_What you are asked to do_
Reproduce every record below exactly, without the pictures.

_Records supplied_
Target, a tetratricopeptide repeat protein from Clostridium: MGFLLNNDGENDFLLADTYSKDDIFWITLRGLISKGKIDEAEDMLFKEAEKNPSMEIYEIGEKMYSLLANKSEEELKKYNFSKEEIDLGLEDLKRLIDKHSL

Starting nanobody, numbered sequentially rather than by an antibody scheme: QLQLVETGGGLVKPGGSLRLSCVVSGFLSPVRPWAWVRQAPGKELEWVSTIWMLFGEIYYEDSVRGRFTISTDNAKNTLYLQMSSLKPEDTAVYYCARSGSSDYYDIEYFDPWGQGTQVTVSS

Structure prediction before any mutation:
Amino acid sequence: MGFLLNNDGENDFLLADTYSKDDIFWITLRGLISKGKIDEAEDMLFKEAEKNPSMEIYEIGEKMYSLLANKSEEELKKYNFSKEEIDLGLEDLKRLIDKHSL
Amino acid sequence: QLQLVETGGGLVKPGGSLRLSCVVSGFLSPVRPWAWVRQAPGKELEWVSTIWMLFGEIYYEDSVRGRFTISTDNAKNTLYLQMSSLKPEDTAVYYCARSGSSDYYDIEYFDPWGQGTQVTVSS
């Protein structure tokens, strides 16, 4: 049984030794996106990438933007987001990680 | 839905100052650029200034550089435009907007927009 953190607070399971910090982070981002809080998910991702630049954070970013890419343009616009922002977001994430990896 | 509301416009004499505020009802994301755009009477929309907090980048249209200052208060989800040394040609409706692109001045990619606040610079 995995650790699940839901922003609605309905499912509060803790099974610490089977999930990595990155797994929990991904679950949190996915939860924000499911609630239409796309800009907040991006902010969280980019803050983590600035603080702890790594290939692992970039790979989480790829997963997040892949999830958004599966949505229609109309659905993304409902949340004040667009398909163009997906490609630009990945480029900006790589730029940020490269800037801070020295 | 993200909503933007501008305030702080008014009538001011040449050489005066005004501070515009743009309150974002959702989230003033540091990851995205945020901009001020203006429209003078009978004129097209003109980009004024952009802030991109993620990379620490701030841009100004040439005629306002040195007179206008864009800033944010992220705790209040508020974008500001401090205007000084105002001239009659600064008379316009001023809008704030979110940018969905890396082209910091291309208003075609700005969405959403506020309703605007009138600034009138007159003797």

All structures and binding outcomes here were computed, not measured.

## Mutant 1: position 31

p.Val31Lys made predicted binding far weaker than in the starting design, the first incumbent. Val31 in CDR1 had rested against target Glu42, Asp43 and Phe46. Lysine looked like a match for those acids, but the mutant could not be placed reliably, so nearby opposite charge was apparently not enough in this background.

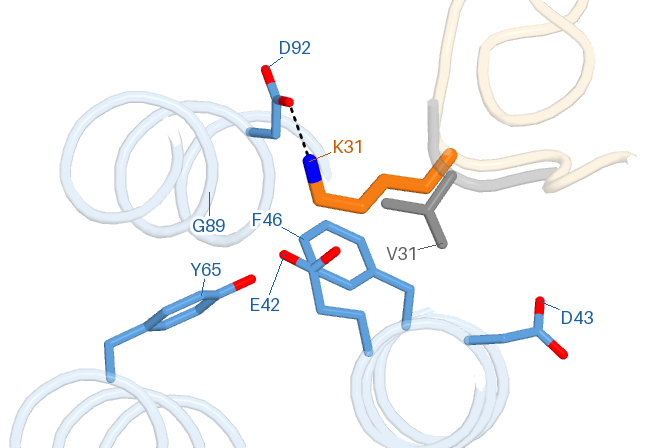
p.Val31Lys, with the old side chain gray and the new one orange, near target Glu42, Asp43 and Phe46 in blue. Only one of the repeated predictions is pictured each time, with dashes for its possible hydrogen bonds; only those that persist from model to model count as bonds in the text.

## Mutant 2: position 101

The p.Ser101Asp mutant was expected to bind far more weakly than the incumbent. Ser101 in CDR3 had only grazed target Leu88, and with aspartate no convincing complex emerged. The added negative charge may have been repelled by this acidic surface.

_Completed task_
Target, a tetratricopeptide repeat protein from Clostridium: MGFLLNNDGENDFLLADTYSKDDIFWITLRGLISKGKIDEAEDMLFKEAEKNPSMEIYEIGEKMYSLLANKSEEELKKYNFSKEEIDLGLEDLKRLIDKHSL

Starting nanobody, numbered sequentially rather than by an antibody scheme: QLQLVETGGGLVKPGGSLRLSCVVSGFLSPVRPWAWVRQAPGKELEWVSTIWMLFGEIYYEDSVRGRFTISTDNAKNTLYLQMSSLKPEDTAVYYCARSGSSDYYDIEYFDPWGQGTQVTVSS

Structure prediction before any mutation:
Amino acid sequence: MGFLLNNDGENDFLLADTYSKDDIFWITLRGLISKGKIDEAEDMLFKEAEKNPSMEIYEIGEKMYSLLANKSEEELKKYNFSKEEIDLGLEDLKRLIDKHSL
Amino acid sequence: QLQLVETGGGLVKPGGSLRLSCVVSGFLSPVRPWAWVRQAPGKELEWVSTIWMLFGEIYYEDSVRGRFTISTDNAKNTLYLQMSSLKPEDTAVYYCARSGSSDYYDIEYFDPWGQGTQVTVSS
């Protein structure tokens, strides 16, 4: 049984030794996106990438933007987001990680 | 839905100052650029200034550089435009907007927009 953190607070399971910090982070981002809080998910991702630049954070970013890419343009616009922002977001994430990896 | 509301416009004499505020009802994301755009009477929309907090980048249209200052208060989800040394040609409706692109001045990619606040610079 995995650790699940839901922003609605309905499912509060803790099974610490089977999930990595990155797994929990991904679950949190996915939860924000499911609630239409796309800009907040991006902010969280980019803050983590600035603080702890790594290939692992970039790979989480790829997963997040892949999830958004599966949505229609109309659905993304409902949340004040667009398909163009997906490609630009990945480029900006790589730029940020490269800037801070020295 | 993200909503933007501008305030702080008014009538001011040449050489005066005004501070515009743009309150974002959702989230003033540091990851995205945020901009001020203006429209003078009978004129097209003109980009004024952009802030991109993620990379620490701030841009100004040439005629306002040195007179206008864009800033944010992220705790209040508020974008500001401090205007000084105002001239009659600064008379316009001023809008704030979110940018969905890396082209910091291309208003075609700005969405959403506020309703605007009138600034009138007159003797």

All structures and binding outcomes here were computed, not measured.

## Mutant 1: position 31

p.Val31Lys made predicted binding far weaker than in the starting design, the first incumbent. Val31 in CDR1 had rested against target Glu42, Asp43 and Phe46. Lysine looked like a match for those acids, but the mutant could not be placed reliably, so nearby opposite charge was apparently not enough in this background.

p.Val31Lys, with the old side chain gray and the new one orange, near target Glu42, Asp43 and Phe46 in blue. Only one of the repeated predictions is pictured each time, with dashes for its possible hydrogen bonds; only those that persist from model to model count as bonds in the text.

## Mutant 2: position 101

The p.Ser101Asp mutant was expected to bind far more weakly than the incumbent. Ser101 in CDR3 had only grazed target Leu88, and with aspartate no convincing complex emerged. The added negative charge may have been repelled by this acidic surface.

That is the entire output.